I asked a woman how much the meal cost. She told me that the chicken came with potatoes and five tortillas, and it cost 55 pesos. I said that was fine.

The vendor was a handsome elderly woman with her white hair pulled back in a pony tail. She wore a full white apron over her beige knit shirt and black skirt.

She asked me if I wanted breast meat or leg meat. When she asked, she put her ungloved finger directly on the piece that she was talking about. To my American eye, this looked wrong. But I was not in America; this was Mexico. I chose the breast. And after all, I thought, the chicken was going into the middle of the pan before I ate it.

The concave frying pan sits on a brazier that sits on a skeleton of thin, black, metal bars. The brazier has an open vent next to the fuel. While the chicken cooked, the vendor constantly and vigorously fanned the fuel with a woven fan.

Like the chicken and the potatoes, the tortillas went into the middle of the pan. She counted out five of them and, in two batches - four and one - she hand dipped them in a red sauce. As she pulled the tortillas from the sauce, her fingers were red with it. They remained so as she finished cooking the meal.

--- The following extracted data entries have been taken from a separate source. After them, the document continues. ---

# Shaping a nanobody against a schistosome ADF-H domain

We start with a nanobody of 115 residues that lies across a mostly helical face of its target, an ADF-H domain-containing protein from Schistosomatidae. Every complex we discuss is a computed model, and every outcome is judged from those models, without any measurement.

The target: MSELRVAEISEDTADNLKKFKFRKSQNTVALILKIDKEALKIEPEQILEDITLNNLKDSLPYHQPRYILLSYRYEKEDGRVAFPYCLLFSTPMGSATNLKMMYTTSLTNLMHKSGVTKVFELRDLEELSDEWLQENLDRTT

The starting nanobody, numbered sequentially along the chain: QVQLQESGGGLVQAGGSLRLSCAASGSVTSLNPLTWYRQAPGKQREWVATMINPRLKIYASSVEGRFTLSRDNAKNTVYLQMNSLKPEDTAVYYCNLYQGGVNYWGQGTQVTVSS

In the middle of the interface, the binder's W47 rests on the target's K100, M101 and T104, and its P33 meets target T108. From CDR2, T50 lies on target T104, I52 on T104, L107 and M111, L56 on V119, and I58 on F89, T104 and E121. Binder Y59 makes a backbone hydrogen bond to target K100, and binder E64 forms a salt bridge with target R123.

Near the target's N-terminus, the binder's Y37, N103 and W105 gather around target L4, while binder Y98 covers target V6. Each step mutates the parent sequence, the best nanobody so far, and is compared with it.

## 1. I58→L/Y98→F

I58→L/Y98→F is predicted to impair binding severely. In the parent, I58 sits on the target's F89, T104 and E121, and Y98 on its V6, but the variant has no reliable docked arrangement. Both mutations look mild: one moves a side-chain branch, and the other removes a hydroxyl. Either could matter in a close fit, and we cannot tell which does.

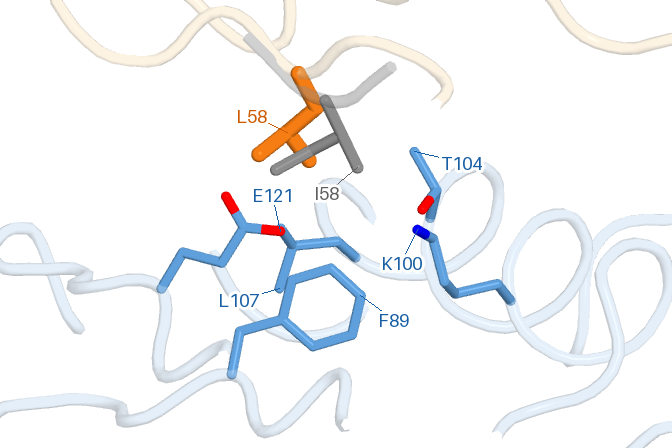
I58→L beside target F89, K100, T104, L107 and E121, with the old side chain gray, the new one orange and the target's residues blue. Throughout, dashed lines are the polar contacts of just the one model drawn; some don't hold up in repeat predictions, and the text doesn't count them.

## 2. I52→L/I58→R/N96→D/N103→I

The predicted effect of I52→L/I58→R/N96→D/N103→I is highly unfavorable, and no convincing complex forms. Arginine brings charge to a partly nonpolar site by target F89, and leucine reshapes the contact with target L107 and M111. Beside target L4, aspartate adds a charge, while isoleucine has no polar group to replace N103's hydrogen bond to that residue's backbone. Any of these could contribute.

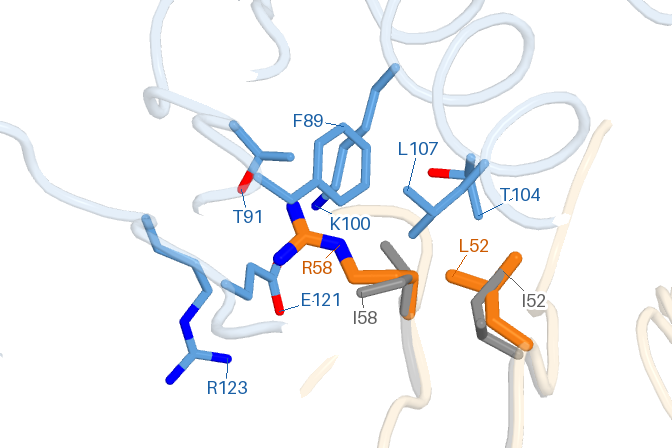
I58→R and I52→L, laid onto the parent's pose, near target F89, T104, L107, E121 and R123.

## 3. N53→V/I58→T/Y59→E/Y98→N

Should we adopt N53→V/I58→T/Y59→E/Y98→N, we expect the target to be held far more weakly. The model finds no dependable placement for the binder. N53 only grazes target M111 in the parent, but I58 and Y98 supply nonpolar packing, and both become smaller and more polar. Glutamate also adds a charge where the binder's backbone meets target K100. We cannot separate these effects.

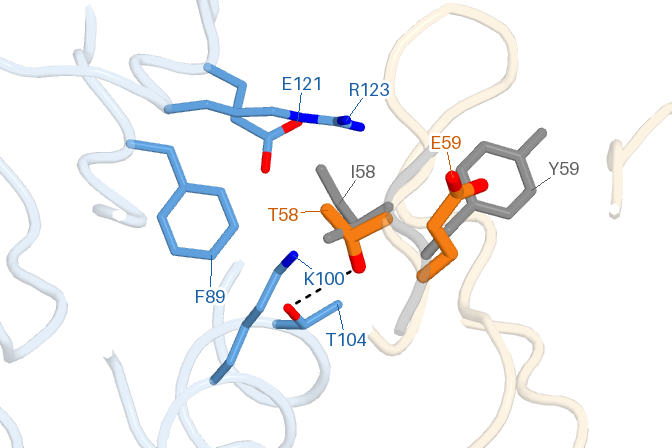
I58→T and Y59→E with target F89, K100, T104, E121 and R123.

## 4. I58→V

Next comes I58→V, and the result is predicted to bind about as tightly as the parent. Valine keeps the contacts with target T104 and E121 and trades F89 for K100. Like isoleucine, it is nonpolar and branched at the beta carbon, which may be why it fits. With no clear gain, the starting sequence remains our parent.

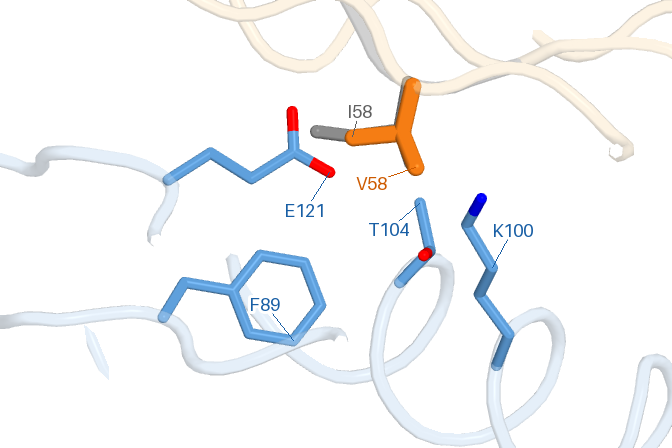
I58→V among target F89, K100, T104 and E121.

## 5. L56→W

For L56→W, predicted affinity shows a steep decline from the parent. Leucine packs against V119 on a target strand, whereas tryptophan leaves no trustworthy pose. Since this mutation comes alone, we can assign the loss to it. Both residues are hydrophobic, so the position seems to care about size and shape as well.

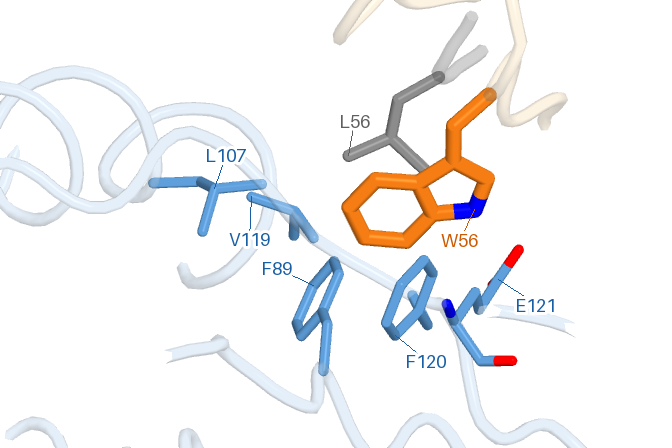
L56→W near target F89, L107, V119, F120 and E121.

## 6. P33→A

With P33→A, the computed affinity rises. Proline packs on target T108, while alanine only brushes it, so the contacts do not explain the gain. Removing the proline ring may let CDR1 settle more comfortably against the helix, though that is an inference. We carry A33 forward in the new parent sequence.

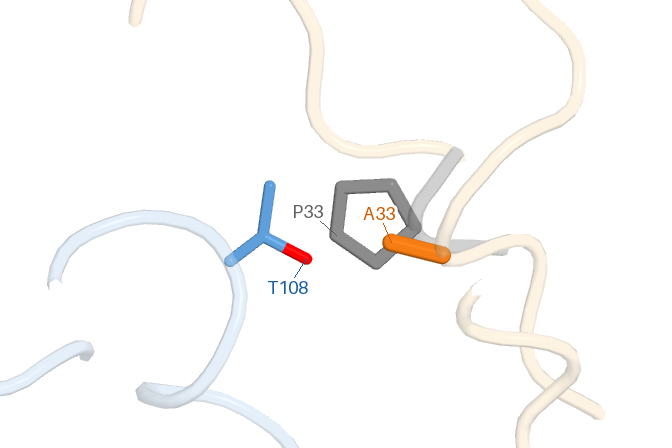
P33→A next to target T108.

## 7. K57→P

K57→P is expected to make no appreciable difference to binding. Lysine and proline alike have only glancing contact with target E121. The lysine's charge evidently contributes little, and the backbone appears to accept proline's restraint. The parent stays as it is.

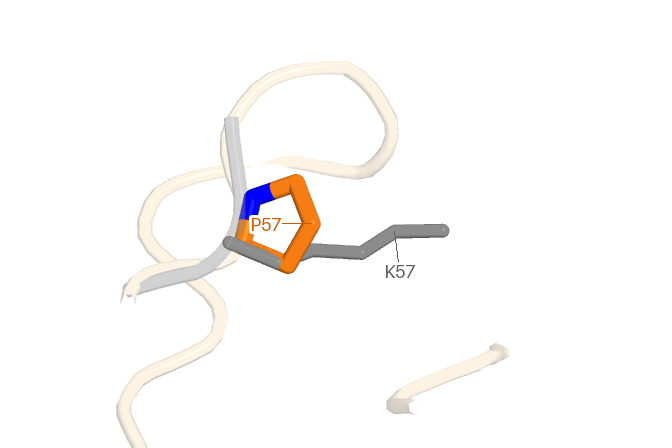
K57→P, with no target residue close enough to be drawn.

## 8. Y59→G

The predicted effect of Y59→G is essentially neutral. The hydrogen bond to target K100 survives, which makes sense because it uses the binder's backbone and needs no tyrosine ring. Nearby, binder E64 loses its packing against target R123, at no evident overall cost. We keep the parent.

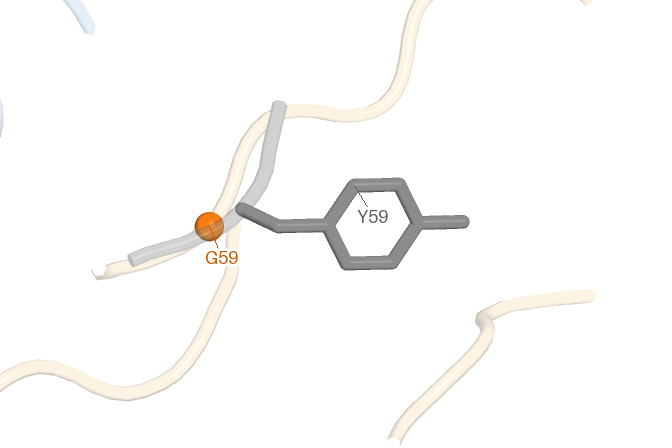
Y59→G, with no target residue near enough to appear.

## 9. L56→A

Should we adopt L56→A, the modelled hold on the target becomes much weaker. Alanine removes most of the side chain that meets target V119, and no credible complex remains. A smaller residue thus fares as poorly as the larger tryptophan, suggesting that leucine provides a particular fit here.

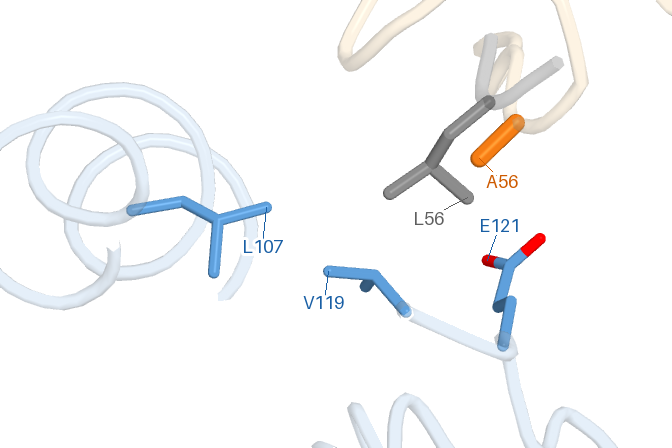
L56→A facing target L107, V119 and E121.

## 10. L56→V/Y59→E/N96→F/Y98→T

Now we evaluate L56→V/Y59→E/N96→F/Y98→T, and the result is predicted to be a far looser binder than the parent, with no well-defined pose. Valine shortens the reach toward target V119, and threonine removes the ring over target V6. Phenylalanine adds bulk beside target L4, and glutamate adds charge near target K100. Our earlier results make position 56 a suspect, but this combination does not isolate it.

When the chicken was fully cooked, she pulled it off the pan with her fingers.

I hope I do not sound condescending. American government sometimes is hyperactive, and maybe our food regulations reflect that. I have heard that Peking duck is not served in Chinatown in Los Angeles. Apparently, its method of preparation does not meet local health standards. That is a shame. I have eaten and enjoyed that dish in China, and I never was sick from it.

A nice finish to this piece would be a rave report of the deliciousness of the meal.

Well, the potatoes and the tortillas were very good. Parts of the chicken were somewhat dry. But it was late, and maybe the meat had waited too long on the edge of the pan before I chose it. But the flavor was fine.

Everywhere I have traveled, I have tried to eat the street food. Eating like a local adds to the adventure of travel. And often, people who make their homes where I travel seem to like my effort to eat as they do.